В юности мы с Рэем частенько ходили, а то и бегали на гору далекими тропами. Бегали! Теперь это казалось немыслимым. Такая радость, такое чудо. Перед глазами красота. Нам не верилось, что эта красота принадлежит нам. Нам, голодранцам. Это не укладывалось в голове. Нам было неведомо, что эта красота – мы сами.

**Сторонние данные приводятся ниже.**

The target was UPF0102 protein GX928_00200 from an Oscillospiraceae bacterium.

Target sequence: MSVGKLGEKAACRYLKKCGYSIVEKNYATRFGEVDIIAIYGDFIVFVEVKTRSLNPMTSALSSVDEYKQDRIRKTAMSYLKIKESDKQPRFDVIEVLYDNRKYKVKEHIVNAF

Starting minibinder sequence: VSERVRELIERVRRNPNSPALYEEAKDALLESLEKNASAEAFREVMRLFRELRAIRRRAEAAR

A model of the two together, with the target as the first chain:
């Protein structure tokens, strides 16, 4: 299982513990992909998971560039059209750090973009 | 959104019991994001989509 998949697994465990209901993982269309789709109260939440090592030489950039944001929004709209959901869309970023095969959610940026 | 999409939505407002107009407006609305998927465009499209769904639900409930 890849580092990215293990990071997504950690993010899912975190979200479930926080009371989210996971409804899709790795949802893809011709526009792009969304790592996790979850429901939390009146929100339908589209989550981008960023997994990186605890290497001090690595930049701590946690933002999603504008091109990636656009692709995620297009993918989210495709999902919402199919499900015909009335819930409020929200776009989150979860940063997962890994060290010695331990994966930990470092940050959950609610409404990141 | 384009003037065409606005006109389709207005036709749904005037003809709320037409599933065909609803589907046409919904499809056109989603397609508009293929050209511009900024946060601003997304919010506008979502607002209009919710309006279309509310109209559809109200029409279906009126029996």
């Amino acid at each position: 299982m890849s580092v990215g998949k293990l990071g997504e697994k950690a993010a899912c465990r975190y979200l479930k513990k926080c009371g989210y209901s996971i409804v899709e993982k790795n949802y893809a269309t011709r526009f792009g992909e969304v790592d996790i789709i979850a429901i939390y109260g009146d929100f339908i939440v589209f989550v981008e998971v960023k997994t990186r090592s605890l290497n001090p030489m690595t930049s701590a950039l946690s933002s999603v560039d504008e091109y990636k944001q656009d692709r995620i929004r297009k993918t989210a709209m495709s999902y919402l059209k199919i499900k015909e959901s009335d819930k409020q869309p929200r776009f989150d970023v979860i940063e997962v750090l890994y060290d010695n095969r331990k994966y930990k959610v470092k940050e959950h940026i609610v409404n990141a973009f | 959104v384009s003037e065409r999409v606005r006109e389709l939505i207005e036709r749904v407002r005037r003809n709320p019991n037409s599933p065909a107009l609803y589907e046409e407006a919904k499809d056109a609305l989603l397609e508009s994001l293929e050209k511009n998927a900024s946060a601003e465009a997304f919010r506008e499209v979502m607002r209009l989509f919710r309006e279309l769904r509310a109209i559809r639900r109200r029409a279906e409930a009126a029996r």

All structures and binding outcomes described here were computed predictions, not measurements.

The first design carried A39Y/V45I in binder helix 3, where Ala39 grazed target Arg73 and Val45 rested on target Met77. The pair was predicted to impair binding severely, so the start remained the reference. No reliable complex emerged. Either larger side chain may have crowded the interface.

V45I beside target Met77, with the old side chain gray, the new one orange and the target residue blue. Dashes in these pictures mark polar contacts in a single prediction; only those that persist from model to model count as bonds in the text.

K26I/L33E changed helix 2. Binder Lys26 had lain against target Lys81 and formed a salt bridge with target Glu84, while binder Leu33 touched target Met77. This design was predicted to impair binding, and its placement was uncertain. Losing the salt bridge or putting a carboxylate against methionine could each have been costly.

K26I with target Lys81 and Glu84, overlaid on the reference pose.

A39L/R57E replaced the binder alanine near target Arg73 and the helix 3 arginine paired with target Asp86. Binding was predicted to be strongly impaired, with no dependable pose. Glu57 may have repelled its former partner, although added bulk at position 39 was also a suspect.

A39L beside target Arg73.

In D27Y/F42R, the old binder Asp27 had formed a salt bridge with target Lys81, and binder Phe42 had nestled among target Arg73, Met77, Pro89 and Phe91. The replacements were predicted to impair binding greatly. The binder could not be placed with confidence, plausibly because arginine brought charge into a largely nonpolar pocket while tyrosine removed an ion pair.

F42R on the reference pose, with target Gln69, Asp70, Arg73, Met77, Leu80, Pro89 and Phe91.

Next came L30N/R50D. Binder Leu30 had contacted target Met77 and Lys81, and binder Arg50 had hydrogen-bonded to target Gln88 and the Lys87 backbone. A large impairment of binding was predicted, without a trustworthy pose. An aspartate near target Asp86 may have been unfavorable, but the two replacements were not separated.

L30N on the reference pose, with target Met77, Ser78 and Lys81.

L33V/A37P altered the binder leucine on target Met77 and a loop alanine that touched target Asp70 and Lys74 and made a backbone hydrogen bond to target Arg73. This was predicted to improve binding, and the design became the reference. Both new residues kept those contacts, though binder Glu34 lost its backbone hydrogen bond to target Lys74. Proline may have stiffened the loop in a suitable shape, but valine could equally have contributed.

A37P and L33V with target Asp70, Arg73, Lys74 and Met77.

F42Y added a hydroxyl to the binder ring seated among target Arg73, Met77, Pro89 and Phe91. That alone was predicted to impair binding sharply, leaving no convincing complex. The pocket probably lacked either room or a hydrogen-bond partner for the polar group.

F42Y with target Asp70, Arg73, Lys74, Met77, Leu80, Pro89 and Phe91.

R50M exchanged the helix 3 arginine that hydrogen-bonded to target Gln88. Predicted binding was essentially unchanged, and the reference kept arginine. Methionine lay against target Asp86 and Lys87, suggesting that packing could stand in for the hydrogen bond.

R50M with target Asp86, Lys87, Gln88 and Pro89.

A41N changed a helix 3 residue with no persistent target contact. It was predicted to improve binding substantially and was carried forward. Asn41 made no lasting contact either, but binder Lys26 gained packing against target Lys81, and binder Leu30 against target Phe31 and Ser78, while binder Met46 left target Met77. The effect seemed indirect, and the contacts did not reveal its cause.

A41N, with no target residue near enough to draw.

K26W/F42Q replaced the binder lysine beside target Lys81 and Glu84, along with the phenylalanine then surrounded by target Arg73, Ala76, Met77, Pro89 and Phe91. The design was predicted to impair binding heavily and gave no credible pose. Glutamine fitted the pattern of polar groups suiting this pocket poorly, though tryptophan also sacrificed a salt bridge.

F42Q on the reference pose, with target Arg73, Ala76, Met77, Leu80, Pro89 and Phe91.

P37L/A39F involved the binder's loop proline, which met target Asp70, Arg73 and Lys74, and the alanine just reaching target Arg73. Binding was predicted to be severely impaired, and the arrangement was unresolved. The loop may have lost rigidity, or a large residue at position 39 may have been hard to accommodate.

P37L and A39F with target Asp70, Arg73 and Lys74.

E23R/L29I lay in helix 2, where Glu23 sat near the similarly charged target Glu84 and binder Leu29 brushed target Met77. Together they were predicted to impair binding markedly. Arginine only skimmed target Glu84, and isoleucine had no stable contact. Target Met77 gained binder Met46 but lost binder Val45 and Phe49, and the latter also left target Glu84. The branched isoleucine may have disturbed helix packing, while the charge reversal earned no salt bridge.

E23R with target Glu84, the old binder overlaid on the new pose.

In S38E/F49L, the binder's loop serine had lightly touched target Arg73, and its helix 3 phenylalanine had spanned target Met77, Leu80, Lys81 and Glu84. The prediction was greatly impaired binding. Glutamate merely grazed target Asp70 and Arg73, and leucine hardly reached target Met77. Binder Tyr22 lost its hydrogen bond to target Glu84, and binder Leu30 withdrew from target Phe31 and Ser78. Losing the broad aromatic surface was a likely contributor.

Познавая этот мир, мы выстроили его философию – философию пляжей, моря, тропических лесов, диких рек, а гора, эта безликая громада, стала нам дорогой к небу, падавшие с нее камни приносили с собой яркий свет небесного равнодушия. И в мире дикой природы мы, как стало ясно, не были пассивными рабами судьбы, обреченными на эту роль нашей историей. Нет. Мы обнаружили, что свободны выбирать каждый шаг и каждое решение, мы могли надеяться на что угодно, и надежда жила в нас самих, пока мы об этом помнили.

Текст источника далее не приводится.